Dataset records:
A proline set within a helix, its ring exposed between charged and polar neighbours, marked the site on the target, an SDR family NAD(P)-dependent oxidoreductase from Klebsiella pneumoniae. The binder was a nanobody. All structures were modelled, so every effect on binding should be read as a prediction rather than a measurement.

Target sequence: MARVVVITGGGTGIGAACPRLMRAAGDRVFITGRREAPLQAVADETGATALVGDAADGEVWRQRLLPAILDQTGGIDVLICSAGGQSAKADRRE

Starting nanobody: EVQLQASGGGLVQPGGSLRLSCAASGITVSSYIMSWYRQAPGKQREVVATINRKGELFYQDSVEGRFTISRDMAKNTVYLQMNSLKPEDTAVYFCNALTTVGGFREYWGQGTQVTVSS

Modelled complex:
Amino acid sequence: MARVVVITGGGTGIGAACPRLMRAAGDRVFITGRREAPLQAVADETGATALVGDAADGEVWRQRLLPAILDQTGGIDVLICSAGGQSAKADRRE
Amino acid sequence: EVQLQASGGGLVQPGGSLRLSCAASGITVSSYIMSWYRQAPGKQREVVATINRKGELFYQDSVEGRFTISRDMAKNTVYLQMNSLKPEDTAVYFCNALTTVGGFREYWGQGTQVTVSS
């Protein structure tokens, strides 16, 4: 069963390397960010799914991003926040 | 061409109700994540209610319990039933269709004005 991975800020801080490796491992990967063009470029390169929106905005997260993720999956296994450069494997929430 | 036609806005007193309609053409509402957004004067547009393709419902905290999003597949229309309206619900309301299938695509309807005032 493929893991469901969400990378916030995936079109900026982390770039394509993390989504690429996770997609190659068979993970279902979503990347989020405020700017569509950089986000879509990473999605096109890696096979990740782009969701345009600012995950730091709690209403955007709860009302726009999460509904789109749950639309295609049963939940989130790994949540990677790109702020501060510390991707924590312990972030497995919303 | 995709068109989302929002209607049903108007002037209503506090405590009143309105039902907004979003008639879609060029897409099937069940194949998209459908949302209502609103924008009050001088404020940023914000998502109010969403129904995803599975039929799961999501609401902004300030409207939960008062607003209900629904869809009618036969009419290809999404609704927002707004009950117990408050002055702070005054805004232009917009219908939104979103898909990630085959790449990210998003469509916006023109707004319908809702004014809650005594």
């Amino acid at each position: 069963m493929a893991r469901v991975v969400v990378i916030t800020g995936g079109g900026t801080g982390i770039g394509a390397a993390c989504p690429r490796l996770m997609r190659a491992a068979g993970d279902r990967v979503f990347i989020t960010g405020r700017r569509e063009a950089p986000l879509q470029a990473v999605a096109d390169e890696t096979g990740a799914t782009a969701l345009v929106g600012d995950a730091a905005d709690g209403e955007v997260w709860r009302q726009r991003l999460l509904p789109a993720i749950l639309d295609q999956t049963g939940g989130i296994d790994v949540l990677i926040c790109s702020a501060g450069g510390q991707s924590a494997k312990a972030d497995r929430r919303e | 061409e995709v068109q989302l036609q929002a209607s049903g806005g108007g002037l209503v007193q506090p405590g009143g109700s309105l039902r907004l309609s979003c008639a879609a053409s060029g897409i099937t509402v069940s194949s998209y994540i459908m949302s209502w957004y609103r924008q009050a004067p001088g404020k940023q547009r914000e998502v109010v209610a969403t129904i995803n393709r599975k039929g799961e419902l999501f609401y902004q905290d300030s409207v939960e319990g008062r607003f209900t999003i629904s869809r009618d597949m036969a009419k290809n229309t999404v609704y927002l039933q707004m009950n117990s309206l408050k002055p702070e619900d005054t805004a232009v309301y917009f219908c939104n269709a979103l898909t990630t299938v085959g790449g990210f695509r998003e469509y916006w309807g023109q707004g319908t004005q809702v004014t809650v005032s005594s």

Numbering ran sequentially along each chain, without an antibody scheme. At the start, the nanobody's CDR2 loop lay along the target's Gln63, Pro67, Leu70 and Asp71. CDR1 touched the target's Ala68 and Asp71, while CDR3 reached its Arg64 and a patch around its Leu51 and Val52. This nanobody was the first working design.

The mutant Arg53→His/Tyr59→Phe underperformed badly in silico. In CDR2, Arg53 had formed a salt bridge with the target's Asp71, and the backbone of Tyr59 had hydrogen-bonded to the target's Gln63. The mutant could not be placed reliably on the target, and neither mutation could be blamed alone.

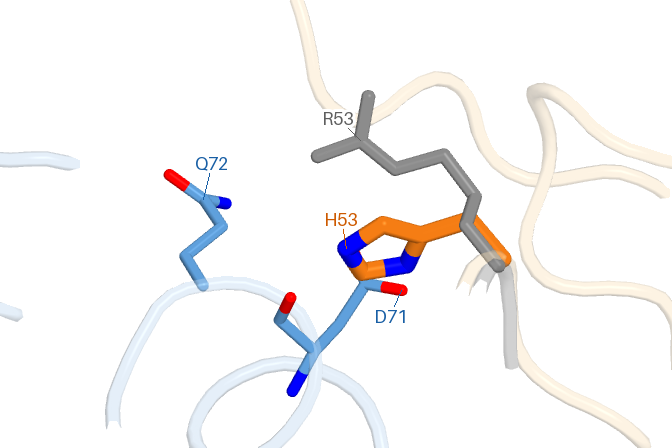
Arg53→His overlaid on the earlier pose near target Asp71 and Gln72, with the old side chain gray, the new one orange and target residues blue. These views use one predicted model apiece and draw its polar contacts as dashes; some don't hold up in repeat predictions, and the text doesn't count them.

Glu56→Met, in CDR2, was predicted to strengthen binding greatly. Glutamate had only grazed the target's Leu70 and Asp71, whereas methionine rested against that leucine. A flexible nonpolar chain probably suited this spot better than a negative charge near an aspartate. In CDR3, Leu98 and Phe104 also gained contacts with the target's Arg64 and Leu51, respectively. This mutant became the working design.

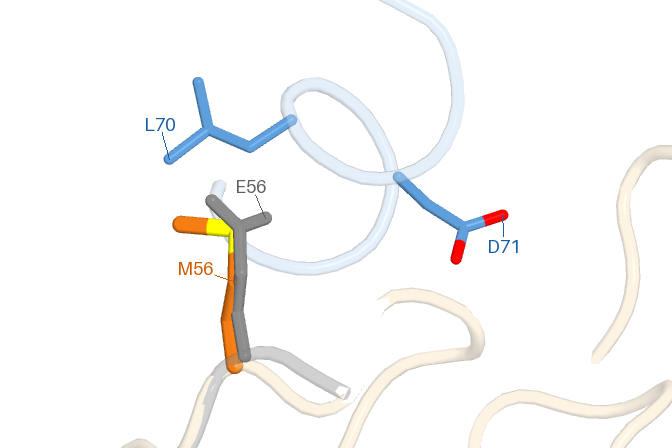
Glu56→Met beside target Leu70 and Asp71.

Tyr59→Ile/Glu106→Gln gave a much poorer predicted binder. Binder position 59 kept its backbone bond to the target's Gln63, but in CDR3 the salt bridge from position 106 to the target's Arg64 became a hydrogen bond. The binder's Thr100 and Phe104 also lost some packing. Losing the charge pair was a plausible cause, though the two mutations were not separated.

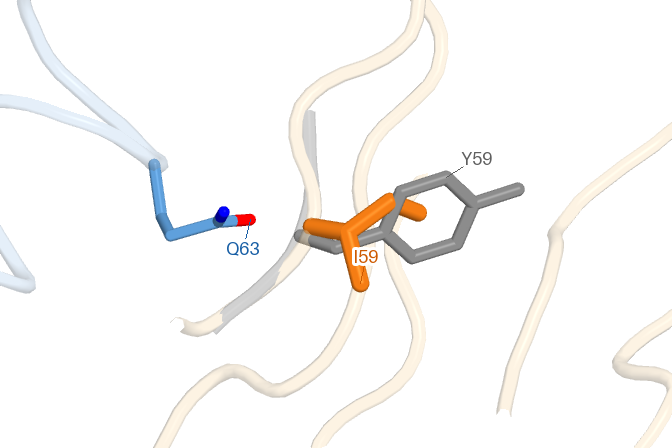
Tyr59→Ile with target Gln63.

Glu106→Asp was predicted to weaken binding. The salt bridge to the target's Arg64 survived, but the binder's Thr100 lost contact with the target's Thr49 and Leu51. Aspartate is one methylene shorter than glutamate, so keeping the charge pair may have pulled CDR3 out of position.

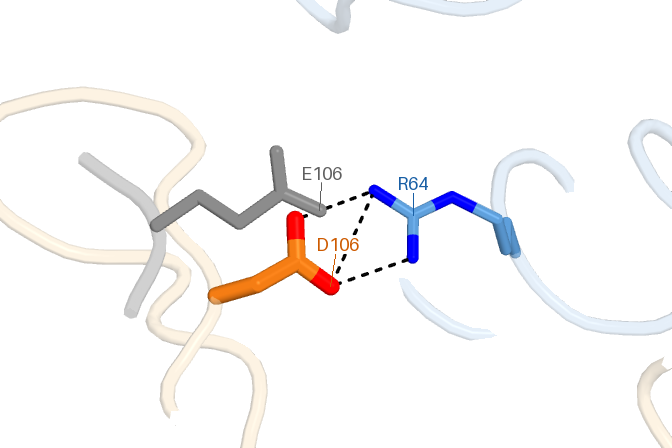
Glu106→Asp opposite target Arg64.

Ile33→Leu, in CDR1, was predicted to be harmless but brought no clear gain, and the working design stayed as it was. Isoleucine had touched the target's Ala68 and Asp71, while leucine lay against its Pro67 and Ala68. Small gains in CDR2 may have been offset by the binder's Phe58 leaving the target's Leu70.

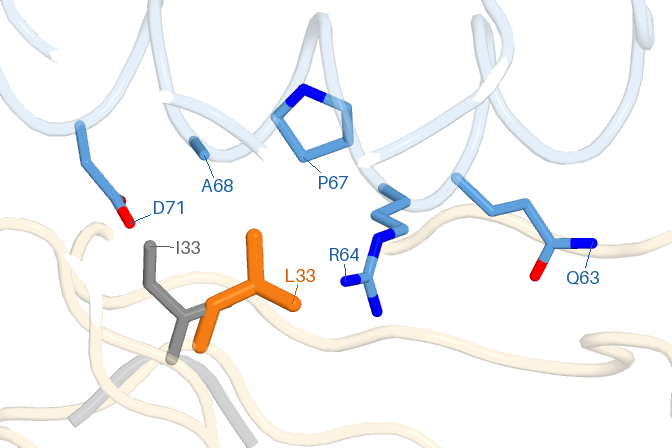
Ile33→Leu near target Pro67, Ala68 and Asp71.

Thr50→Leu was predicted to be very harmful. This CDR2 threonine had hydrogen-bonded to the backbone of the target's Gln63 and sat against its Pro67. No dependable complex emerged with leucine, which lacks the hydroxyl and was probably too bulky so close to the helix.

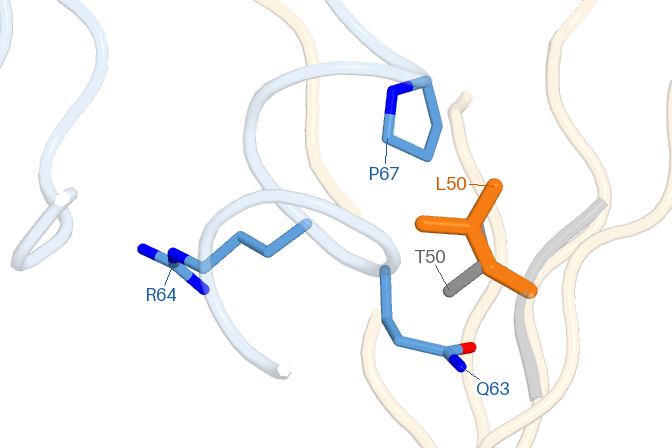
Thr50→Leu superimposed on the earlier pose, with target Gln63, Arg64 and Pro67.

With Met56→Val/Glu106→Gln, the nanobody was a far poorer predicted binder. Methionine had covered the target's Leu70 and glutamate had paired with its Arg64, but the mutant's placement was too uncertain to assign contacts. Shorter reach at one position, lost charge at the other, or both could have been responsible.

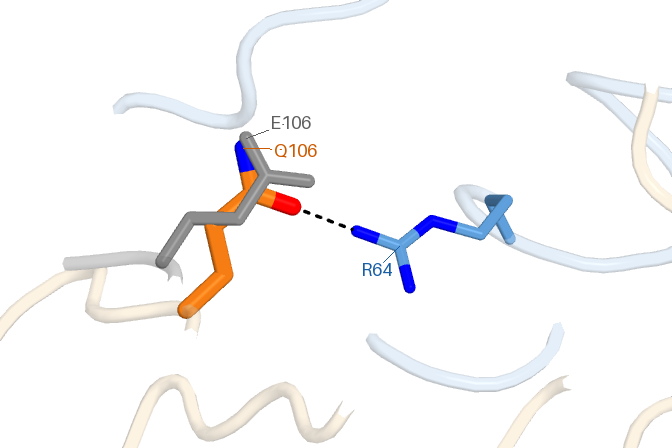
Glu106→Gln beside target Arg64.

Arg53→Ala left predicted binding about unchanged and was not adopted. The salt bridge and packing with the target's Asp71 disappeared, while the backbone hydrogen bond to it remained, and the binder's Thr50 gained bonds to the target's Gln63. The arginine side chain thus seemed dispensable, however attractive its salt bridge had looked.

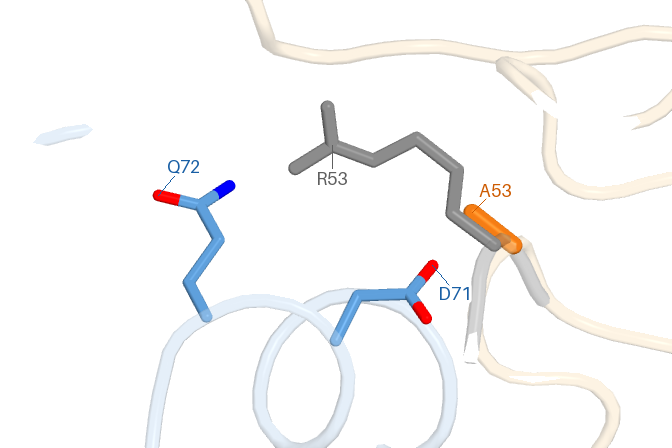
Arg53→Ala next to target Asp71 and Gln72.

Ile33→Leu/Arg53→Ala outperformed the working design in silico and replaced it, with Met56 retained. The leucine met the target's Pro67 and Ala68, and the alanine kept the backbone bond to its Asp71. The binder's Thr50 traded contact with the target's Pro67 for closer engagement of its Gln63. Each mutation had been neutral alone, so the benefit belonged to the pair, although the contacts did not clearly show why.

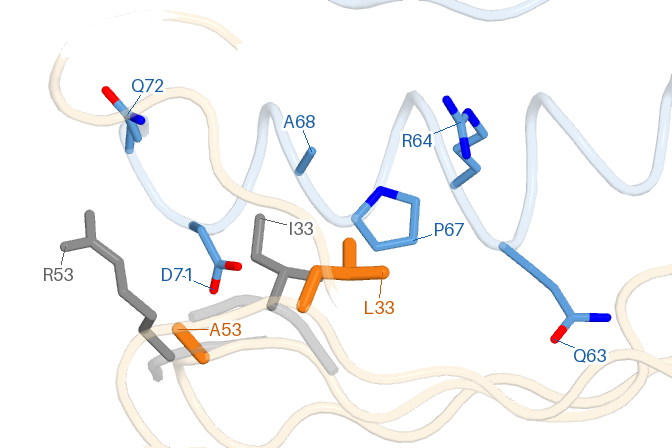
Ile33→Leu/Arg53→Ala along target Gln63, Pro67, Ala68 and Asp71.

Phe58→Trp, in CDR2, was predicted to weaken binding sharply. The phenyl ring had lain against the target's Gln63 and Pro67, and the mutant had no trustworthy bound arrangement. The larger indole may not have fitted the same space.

---

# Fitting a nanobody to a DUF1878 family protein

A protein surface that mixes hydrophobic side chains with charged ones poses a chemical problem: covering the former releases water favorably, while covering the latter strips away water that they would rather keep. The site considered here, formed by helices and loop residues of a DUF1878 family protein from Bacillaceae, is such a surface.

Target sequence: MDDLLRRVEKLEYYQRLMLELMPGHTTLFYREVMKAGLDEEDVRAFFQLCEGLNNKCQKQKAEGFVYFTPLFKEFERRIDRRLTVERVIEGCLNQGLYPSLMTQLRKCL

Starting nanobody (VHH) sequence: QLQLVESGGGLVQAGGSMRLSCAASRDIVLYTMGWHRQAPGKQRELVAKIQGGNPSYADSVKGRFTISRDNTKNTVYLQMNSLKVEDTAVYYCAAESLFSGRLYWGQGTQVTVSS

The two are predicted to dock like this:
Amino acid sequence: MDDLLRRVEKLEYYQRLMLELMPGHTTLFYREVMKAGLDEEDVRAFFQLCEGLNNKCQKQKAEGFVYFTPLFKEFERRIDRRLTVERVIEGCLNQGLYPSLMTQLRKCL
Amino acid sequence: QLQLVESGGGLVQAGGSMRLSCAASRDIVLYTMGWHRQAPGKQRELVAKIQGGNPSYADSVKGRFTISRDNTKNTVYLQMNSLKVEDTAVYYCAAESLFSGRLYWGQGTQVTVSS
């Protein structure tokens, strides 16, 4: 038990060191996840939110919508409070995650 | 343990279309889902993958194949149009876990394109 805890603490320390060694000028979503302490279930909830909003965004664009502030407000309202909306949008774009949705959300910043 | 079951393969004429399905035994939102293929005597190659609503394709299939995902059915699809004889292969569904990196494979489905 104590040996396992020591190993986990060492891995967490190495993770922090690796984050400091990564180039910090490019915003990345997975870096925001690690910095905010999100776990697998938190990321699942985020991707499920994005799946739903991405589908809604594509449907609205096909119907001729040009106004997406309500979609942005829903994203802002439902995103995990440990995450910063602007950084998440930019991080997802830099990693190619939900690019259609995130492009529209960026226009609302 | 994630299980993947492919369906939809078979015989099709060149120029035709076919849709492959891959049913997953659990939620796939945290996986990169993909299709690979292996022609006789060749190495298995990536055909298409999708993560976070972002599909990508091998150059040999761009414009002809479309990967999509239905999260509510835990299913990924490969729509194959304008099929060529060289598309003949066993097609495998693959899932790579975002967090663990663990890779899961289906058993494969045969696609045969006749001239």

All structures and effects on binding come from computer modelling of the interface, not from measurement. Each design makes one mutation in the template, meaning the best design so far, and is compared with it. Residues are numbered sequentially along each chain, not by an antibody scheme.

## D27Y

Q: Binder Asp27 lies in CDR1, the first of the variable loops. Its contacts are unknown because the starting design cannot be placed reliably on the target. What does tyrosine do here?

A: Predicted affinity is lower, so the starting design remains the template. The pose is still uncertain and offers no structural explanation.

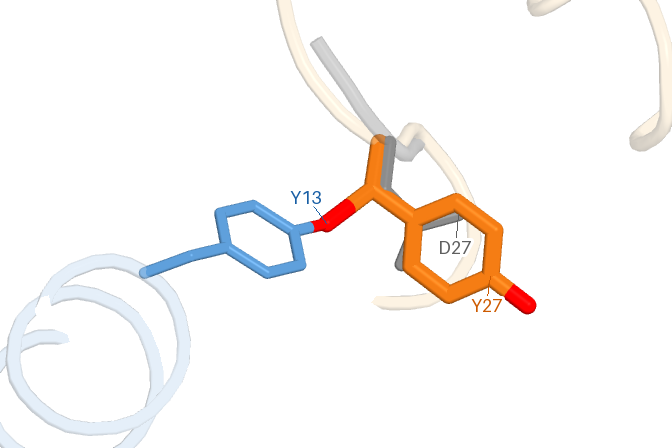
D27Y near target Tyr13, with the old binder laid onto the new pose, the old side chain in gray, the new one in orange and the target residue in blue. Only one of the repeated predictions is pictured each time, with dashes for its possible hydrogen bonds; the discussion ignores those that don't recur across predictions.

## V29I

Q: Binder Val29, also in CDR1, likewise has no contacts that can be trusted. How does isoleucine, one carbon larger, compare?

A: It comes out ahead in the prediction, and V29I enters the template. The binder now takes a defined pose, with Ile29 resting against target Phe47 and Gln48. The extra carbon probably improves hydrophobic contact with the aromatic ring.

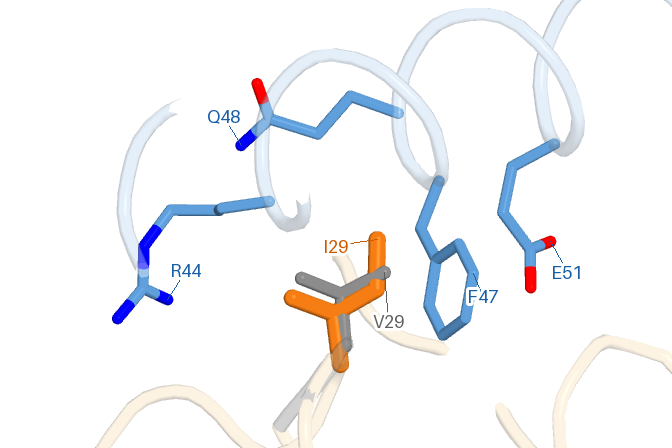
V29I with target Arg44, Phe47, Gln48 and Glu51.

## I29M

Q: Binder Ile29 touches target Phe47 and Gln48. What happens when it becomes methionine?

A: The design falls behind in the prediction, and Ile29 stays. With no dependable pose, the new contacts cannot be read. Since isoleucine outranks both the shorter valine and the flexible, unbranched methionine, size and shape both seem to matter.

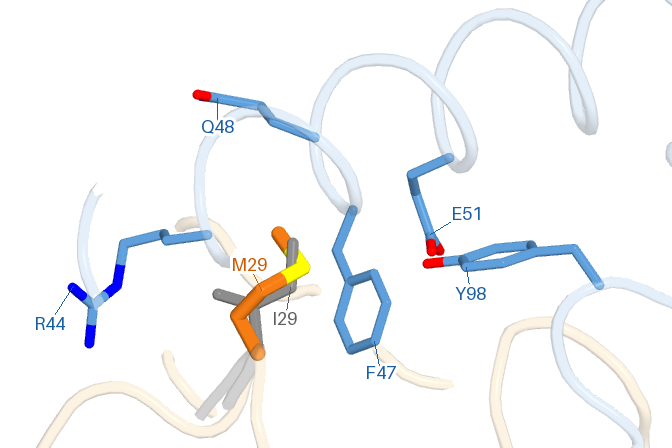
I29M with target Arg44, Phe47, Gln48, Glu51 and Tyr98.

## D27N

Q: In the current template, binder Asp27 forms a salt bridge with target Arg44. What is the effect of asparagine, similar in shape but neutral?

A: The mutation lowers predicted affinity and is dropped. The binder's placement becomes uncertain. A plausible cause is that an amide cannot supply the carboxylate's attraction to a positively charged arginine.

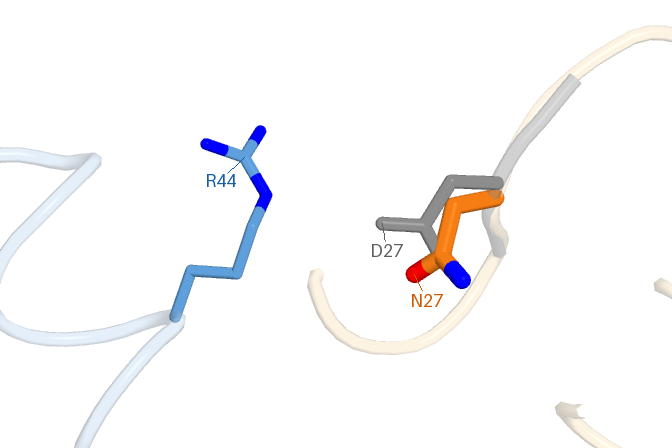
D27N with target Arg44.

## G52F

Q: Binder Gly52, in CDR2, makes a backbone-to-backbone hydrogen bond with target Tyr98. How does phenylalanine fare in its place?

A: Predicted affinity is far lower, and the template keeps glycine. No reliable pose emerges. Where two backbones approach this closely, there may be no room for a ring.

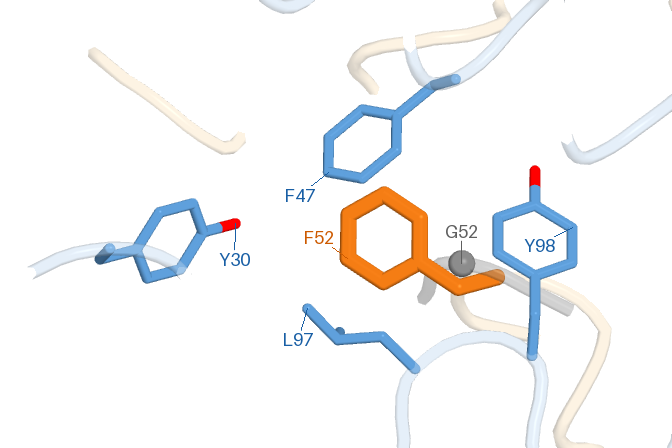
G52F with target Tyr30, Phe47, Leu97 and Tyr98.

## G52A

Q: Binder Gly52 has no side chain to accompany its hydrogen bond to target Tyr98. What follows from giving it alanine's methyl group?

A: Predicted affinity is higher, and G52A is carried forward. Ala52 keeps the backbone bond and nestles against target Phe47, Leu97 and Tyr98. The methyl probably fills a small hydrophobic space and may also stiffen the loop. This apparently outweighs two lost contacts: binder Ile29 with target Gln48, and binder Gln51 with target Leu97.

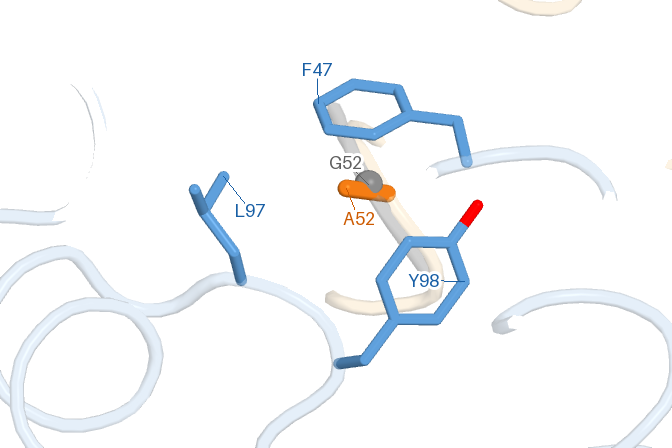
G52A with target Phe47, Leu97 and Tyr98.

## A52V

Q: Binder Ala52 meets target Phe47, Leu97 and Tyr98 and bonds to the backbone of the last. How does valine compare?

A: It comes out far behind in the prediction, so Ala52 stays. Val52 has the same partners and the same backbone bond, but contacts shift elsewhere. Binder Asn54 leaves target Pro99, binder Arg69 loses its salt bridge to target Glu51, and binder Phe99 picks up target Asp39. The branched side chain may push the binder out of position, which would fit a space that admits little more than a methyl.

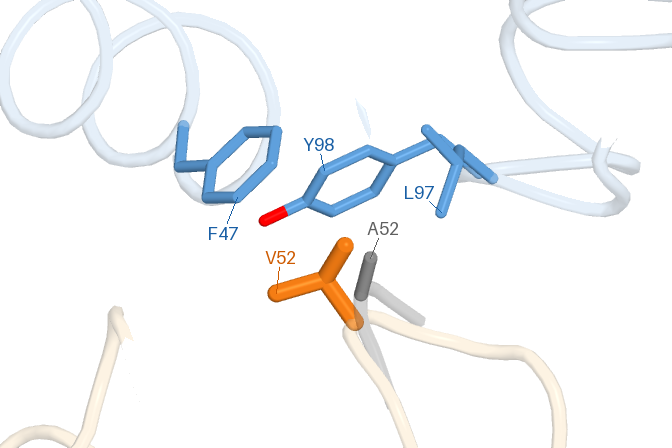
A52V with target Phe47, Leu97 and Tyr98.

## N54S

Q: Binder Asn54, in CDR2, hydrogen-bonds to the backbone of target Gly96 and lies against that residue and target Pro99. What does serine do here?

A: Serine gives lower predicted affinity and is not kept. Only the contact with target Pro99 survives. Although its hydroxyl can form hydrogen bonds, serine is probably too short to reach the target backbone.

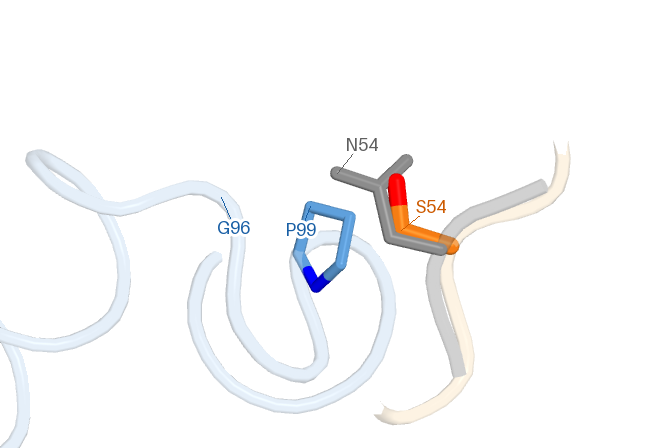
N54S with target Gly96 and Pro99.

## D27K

> **What to do**
Go through the records and gather the lines that hold "placement".

> **Output of the exercise**
With Met56→Val/Glu106→Gln, the nanobody was a far poorer predicted binder. Methionine had covered the target's Leu70 and glutamate had paired with its Arg64, but the mutant's placement was too uncertain to assign contacts. Shorter reach at one position, lost charge at the other, or both could have been responsible.
A: The mutation lowers predicted affinity and is dropped. The binder's placement becomes uncertain. A plausible cause is that an amide cannot supply the carboxylate's attraction to a positively charged arginine.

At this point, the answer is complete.